[Input records — start]

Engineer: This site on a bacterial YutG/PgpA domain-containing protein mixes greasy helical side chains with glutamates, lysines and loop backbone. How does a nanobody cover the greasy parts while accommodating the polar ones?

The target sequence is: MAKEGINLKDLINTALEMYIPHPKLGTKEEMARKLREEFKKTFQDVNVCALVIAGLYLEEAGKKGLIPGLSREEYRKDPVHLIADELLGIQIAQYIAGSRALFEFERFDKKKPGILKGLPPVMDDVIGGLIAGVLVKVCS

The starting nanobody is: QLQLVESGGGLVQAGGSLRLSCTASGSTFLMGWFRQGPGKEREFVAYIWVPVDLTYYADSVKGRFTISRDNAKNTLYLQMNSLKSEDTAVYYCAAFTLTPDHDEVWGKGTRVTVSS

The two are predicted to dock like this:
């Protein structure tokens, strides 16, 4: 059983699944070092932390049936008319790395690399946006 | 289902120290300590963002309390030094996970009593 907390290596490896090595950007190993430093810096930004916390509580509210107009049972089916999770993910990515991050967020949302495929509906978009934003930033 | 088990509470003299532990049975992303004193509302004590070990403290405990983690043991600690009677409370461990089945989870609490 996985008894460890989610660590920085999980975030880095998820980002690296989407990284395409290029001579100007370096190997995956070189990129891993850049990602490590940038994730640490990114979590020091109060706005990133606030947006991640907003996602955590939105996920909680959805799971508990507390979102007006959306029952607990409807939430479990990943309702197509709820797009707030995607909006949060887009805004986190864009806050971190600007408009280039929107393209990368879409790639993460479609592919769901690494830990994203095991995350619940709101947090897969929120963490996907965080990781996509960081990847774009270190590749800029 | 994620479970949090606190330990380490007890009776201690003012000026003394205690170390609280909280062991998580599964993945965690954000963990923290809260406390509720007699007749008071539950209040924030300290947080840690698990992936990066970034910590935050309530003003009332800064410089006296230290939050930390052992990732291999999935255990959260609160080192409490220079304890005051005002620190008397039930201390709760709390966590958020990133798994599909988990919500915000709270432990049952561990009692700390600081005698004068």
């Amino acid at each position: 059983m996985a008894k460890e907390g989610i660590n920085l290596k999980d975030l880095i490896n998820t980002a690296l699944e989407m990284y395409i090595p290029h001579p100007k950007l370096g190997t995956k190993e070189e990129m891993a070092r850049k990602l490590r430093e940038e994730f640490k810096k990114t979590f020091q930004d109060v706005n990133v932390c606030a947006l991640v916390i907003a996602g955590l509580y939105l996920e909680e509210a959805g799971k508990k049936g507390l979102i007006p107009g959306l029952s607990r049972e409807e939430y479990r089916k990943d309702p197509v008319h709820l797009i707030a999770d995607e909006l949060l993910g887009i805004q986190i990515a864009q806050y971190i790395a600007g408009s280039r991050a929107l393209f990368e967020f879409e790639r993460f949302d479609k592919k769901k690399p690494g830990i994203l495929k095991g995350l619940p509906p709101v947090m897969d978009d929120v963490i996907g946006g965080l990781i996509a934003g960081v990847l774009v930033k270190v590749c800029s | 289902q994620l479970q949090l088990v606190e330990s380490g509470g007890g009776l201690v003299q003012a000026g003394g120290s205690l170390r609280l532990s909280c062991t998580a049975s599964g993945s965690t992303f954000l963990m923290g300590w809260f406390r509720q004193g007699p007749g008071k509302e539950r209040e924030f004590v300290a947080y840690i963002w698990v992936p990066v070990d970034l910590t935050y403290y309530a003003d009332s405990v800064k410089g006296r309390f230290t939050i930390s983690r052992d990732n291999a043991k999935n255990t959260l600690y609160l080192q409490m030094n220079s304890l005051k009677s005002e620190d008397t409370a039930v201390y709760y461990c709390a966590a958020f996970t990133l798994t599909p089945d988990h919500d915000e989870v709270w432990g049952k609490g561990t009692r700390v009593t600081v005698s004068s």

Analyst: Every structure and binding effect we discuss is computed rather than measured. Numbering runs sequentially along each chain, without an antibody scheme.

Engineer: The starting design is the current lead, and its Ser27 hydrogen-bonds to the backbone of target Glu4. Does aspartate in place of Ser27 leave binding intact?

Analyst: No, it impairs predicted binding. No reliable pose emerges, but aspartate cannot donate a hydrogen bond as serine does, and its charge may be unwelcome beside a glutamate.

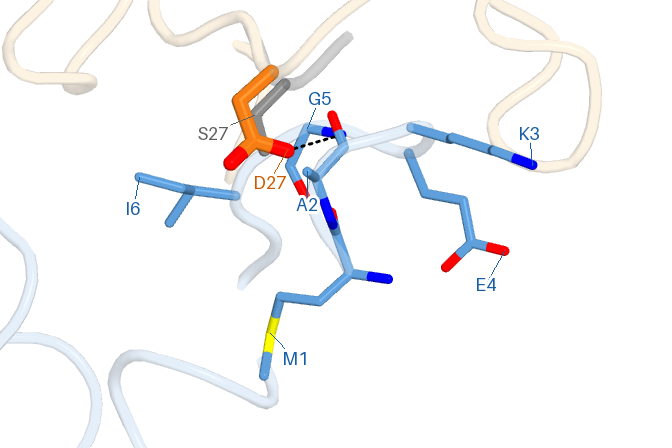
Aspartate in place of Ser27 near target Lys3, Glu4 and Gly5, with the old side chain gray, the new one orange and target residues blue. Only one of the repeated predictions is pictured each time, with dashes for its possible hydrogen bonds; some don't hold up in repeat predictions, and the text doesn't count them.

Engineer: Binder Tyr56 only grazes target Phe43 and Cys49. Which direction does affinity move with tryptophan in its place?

[Input records — finish]
[Input records — start]

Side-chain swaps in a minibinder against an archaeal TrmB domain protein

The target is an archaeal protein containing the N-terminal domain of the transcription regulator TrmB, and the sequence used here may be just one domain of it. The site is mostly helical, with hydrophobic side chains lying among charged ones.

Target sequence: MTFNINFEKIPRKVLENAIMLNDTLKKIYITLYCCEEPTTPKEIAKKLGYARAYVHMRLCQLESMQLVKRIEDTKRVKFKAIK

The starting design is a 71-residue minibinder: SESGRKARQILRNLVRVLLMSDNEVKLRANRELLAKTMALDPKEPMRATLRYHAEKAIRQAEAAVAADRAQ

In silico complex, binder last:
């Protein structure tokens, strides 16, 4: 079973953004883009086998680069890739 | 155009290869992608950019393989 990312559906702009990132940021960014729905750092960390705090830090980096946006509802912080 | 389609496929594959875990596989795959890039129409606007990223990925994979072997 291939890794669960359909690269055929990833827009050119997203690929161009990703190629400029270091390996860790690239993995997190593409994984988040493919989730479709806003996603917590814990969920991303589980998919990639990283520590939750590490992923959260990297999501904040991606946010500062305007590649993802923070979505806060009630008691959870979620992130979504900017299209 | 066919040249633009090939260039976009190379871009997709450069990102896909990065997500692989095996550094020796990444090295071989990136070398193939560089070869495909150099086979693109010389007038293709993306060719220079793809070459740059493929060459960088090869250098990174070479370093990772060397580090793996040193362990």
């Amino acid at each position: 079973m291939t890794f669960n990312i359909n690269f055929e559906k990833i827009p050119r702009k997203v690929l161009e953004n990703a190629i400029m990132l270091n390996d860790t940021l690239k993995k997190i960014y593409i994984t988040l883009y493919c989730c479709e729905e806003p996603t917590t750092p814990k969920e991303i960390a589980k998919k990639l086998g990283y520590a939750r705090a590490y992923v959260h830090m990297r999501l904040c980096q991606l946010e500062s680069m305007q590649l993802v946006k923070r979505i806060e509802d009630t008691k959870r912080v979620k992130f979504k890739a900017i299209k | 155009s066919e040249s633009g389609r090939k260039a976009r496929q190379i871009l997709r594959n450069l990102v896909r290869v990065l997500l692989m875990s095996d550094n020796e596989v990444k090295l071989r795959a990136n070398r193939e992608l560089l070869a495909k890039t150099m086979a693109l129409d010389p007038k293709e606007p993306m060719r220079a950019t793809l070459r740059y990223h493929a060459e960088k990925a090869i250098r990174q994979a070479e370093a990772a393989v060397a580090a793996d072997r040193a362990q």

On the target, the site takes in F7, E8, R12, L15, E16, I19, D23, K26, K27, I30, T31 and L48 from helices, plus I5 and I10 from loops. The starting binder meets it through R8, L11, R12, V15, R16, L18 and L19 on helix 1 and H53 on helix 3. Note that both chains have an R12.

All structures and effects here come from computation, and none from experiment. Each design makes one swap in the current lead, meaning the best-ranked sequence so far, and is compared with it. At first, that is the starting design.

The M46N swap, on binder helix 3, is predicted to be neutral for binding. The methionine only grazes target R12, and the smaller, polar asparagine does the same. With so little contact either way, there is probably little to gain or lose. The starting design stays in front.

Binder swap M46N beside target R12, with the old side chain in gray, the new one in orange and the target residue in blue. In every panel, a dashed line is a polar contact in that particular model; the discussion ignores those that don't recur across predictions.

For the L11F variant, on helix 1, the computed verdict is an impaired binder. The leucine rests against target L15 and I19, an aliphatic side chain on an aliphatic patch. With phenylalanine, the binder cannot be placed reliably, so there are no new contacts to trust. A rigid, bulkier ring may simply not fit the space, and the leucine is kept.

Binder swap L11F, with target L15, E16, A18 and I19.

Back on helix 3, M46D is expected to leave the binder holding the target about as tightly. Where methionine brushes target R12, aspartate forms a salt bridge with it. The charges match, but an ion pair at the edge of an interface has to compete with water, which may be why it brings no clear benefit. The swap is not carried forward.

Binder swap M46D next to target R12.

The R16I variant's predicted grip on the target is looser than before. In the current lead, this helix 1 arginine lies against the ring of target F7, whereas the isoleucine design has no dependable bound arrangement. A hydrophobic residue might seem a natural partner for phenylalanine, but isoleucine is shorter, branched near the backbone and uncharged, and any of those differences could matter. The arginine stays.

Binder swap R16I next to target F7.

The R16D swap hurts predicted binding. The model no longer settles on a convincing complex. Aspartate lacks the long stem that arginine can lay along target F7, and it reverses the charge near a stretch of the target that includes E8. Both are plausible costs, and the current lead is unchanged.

[Input records — finish]
[Input records — start]

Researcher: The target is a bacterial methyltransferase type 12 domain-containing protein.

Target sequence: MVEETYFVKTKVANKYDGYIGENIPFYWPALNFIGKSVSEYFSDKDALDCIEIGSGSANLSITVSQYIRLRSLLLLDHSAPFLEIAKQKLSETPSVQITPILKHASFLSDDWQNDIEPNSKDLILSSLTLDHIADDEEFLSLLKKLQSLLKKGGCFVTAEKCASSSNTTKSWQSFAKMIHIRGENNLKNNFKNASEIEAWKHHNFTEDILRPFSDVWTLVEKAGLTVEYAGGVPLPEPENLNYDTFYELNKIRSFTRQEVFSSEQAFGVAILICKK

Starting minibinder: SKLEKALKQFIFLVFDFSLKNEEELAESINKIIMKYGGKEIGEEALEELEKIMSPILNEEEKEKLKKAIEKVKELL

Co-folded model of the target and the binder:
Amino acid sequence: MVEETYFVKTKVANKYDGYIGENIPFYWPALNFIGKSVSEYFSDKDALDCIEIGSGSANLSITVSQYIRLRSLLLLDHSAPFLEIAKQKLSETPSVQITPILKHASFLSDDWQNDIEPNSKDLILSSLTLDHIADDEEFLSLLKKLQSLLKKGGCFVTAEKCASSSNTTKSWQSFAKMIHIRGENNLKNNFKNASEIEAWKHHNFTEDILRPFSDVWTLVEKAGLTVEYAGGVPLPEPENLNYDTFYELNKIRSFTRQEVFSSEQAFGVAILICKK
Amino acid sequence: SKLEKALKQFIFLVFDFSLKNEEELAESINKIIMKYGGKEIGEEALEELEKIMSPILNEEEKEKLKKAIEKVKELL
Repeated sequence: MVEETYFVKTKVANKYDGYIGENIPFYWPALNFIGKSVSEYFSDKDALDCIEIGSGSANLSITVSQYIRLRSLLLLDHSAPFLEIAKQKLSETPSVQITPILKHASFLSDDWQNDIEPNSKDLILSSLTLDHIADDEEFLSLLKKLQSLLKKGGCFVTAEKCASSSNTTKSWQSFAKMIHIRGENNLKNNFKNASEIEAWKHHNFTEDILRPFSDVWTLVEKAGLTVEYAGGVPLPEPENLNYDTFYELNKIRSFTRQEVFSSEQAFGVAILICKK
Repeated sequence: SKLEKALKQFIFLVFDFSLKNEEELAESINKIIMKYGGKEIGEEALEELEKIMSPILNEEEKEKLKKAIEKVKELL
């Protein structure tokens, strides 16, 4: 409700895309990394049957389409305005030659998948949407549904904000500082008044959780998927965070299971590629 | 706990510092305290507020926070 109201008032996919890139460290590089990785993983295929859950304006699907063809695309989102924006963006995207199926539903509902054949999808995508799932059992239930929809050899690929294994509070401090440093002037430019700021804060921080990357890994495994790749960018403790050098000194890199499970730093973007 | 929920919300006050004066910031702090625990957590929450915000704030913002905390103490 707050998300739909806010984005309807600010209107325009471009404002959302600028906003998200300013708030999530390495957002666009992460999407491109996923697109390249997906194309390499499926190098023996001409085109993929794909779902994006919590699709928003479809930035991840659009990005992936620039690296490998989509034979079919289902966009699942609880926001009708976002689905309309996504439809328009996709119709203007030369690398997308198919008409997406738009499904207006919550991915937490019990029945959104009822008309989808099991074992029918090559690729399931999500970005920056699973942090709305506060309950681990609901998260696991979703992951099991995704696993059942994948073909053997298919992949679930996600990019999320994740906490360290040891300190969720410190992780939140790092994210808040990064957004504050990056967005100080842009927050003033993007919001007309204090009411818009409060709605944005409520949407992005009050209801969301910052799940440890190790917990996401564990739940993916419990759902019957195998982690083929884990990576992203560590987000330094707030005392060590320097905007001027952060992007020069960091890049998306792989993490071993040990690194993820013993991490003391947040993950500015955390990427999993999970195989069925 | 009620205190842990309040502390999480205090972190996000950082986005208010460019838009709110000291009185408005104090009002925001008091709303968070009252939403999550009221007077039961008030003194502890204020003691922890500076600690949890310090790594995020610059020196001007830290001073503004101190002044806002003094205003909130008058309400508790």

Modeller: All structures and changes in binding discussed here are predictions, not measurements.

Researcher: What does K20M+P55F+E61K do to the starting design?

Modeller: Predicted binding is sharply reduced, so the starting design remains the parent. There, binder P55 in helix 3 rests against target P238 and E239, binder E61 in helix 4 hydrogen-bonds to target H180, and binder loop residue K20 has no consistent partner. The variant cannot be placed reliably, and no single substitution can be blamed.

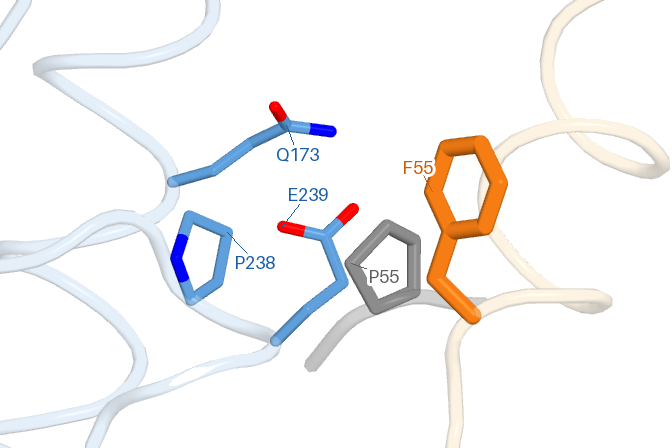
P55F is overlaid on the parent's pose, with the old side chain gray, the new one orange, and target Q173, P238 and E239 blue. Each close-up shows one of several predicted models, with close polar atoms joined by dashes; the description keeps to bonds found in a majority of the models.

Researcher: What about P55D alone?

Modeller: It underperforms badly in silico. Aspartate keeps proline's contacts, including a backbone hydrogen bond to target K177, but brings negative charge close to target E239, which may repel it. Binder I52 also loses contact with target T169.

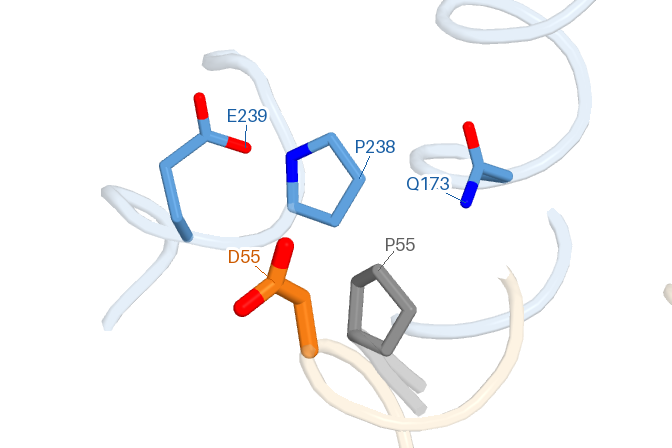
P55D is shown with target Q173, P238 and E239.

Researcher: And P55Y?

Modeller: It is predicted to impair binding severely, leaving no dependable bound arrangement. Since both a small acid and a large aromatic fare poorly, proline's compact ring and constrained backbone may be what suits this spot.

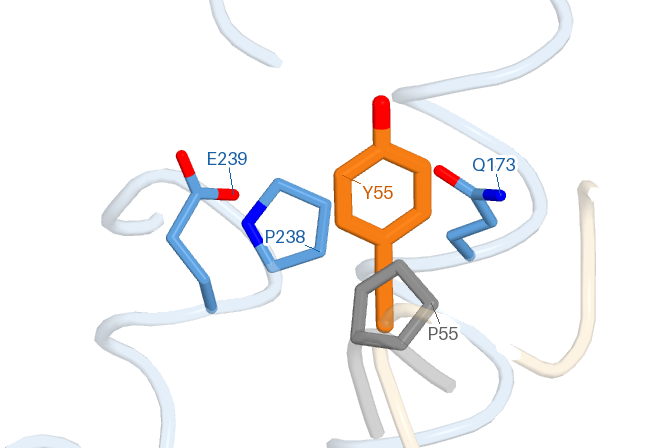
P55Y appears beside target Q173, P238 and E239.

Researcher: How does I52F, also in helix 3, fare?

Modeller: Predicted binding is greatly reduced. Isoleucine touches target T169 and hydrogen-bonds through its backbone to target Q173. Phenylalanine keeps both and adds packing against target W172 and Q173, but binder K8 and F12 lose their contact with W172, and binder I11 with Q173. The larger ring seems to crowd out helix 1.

[Input records — finish]

▸ **Exercise details**
From the records, copy out each line that includes the string "Analyst".

▸ **Output for this exercise**
Analyst: Every structure and binding effect we discuss is computed rather than measured. Numbering runs sequentially along each chain, without an antibody scheme.
Analyst: No, it impairs predicted binding. No reliable pose emerges, but aspartate cannot donate a hydrogen bond as serine does, and its charge may be unwelcome beside a glutamate.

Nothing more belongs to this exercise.